Purpose : Wearing spectacles after unilateral congenital cataract surgery is important to focus the treated eye, which often has reduced vision, and to protect both eyes. We evaluated spectacle use in a randomized clinical trial to learn more about how often spectacles are prescribed and to assess spectacle adherence in young children with unilateral aphakia.

Methods : This analysis used data from the Infant Aphakia Treatment Study (IATS) that randomized 1 to 6 month old infants with a unilateral congenital cataract to optical correction with an intraocular lens (IOL) or contact lens after cataract surgery. The IATS protocol mandated that spectacles be prescribed for all children in the IOL group one month after cataract surgery and for both groups at age 2 years for near correction. Spectacles were provided at no charge to patients. A total of 114 children were enrolled between 2004 and 2009. Visual acuity was assessed by a traveling examiner at age 4.5 years. Follow-up examinations were performed at specified intervals to age 5 years. Spectacles adherence was assessed by retrospective telephone interviews every 3 months and annual prospective diaries. The telephone interview at age 5 years and the diary completed at age 49 months were used to evaluate spectacle adherence. One patient was lost to follow-up.

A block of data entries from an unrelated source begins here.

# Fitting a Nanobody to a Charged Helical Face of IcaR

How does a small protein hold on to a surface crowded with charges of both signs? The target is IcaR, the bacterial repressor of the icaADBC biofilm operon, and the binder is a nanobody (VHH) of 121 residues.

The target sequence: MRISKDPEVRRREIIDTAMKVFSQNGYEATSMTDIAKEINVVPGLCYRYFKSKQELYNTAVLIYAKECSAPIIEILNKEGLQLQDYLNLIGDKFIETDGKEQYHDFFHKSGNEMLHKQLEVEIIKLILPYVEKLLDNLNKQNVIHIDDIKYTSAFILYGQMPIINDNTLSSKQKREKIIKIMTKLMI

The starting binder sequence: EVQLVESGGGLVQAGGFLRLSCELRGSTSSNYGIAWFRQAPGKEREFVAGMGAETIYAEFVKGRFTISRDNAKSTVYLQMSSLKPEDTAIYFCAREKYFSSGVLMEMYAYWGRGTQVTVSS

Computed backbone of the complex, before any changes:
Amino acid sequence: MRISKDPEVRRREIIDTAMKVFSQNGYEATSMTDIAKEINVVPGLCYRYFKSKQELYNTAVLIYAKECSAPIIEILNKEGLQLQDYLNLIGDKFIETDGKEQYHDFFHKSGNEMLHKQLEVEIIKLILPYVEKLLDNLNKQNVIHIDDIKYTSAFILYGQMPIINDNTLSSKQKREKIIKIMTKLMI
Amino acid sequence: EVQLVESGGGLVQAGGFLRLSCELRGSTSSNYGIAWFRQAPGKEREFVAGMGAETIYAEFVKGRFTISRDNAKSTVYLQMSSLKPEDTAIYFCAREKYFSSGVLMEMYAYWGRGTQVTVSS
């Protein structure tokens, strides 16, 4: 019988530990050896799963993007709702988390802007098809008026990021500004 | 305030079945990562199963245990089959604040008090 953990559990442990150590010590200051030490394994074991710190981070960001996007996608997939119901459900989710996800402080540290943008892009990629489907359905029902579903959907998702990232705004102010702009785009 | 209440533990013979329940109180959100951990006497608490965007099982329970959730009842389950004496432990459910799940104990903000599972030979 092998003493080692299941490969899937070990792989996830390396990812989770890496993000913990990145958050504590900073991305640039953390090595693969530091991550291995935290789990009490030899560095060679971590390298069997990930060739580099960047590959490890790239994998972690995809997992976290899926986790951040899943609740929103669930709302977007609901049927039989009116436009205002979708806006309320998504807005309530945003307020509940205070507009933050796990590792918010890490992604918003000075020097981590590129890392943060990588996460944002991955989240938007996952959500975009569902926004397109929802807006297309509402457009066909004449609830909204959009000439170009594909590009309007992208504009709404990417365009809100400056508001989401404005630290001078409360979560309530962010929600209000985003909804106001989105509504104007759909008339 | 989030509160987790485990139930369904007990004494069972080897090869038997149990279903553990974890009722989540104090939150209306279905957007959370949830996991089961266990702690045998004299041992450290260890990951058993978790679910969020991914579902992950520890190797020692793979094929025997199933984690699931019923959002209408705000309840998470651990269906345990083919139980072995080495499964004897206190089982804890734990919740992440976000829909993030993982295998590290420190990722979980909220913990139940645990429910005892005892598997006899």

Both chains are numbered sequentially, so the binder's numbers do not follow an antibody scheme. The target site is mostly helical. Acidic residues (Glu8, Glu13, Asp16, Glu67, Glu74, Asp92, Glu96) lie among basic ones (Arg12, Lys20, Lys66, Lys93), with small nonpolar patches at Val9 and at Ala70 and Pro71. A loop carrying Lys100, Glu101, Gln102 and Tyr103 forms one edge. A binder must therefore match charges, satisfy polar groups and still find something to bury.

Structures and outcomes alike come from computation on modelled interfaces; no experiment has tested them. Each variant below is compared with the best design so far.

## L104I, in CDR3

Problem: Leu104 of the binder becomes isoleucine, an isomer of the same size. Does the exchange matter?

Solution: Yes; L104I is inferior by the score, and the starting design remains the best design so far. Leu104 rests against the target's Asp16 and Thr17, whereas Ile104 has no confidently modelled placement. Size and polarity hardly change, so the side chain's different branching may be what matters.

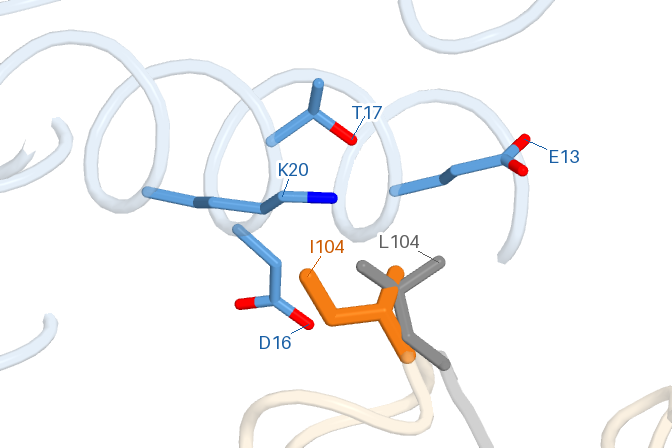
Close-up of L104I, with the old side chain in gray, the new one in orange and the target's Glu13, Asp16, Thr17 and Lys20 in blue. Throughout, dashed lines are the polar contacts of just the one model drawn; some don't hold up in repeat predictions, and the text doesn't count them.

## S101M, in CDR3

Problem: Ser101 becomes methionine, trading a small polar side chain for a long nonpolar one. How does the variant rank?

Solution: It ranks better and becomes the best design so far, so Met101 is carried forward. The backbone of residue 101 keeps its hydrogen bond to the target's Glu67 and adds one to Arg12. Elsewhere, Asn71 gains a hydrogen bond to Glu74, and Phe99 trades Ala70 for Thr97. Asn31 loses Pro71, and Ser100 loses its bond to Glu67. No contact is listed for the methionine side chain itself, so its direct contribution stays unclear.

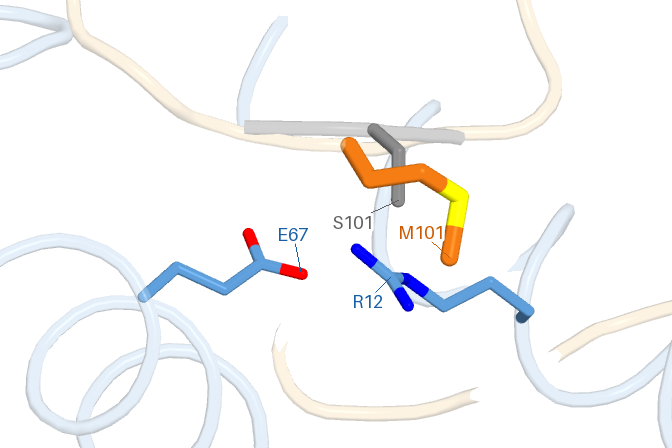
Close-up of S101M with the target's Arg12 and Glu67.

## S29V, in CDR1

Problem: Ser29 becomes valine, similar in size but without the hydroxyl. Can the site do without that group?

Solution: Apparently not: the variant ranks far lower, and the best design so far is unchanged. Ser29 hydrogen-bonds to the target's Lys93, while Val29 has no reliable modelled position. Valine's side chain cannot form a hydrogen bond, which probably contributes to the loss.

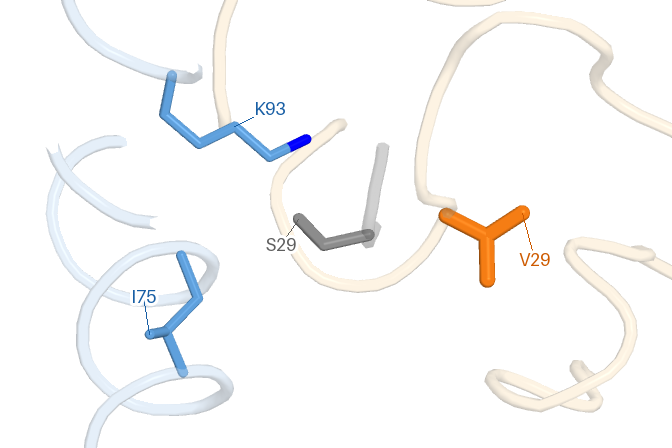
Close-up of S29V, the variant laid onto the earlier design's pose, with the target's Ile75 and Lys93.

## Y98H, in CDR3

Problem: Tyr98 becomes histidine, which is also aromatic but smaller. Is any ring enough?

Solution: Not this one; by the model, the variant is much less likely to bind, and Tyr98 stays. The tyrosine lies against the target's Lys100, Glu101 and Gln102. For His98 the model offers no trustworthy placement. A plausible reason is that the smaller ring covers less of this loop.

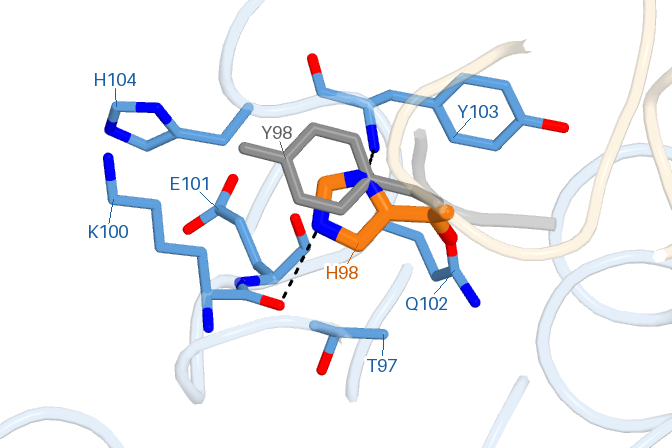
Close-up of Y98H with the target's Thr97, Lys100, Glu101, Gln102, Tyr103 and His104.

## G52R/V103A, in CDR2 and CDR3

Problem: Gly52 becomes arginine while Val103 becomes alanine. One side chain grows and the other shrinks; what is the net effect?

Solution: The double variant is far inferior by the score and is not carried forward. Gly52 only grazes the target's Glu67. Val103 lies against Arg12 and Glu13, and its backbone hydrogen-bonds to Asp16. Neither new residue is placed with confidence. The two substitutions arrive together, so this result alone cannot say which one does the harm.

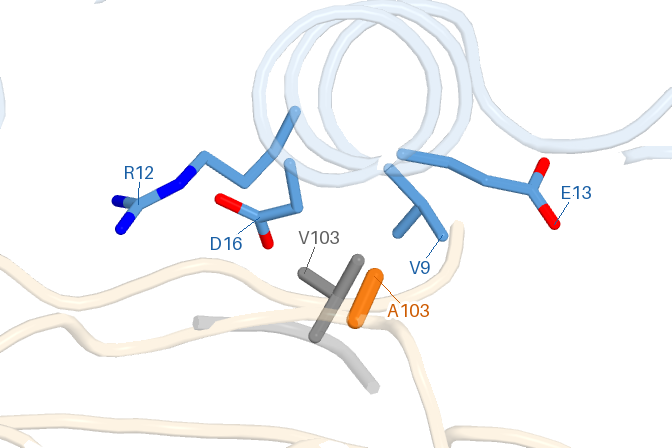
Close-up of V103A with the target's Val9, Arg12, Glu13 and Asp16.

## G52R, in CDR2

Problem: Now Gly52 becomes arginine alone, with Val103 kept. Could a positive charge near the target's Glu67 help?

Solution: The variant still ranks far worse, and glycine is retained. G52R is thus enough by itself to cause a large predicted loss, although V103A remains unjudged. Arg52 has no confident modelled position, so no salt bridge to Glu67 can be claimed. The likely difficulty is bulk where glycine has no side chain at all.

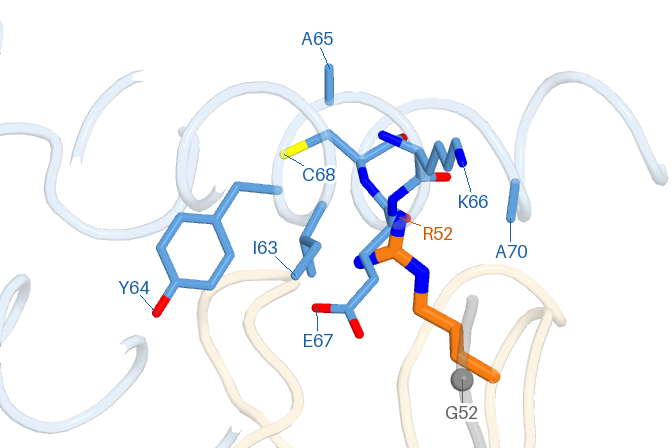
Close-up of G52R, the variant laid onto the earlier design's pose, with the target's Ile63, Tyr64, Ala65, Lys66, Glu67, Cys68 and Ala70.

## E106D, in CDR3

Results : At the 5 year visit, 98 of 113 (87%) of the participants were known to have been prescribed spectacles. All 56 patients in the IOL group and 47 of 57 (81%) patients in the contact lens group were prescribed spectacles. Among patients with 20/200 or worse vision in their treated eye, 6 of 55 (11%) had not been prescribed spectacles compared to 9 of 57 (16%) with better than 20/200 vision (p=0.45). Sixteen of 55 (29%) patients with 20/200 or worse vision reported no spectacle use whereas only 10 of 55 (17%) patients with better than 20/200 vision reported no spectacle use (Figure 1).

Conclusions : About 20% of children with unilateral aphakia were not prescribed spectacles even though it was mandated by the IATS protocol. Parents reported no spectacle use in nearly 30% of children with 20/200 or worse vision at age 5 years. Spectacle wear should be strongly encouraged in children after unilateral congenital cataract surgery particularly when vision is reduced in the treated eye.

This is an abstract that was submitted for the 2018 ARVO Annual Meeting, held in Honolulu, Hawaii, April 29 - May 3, 2018.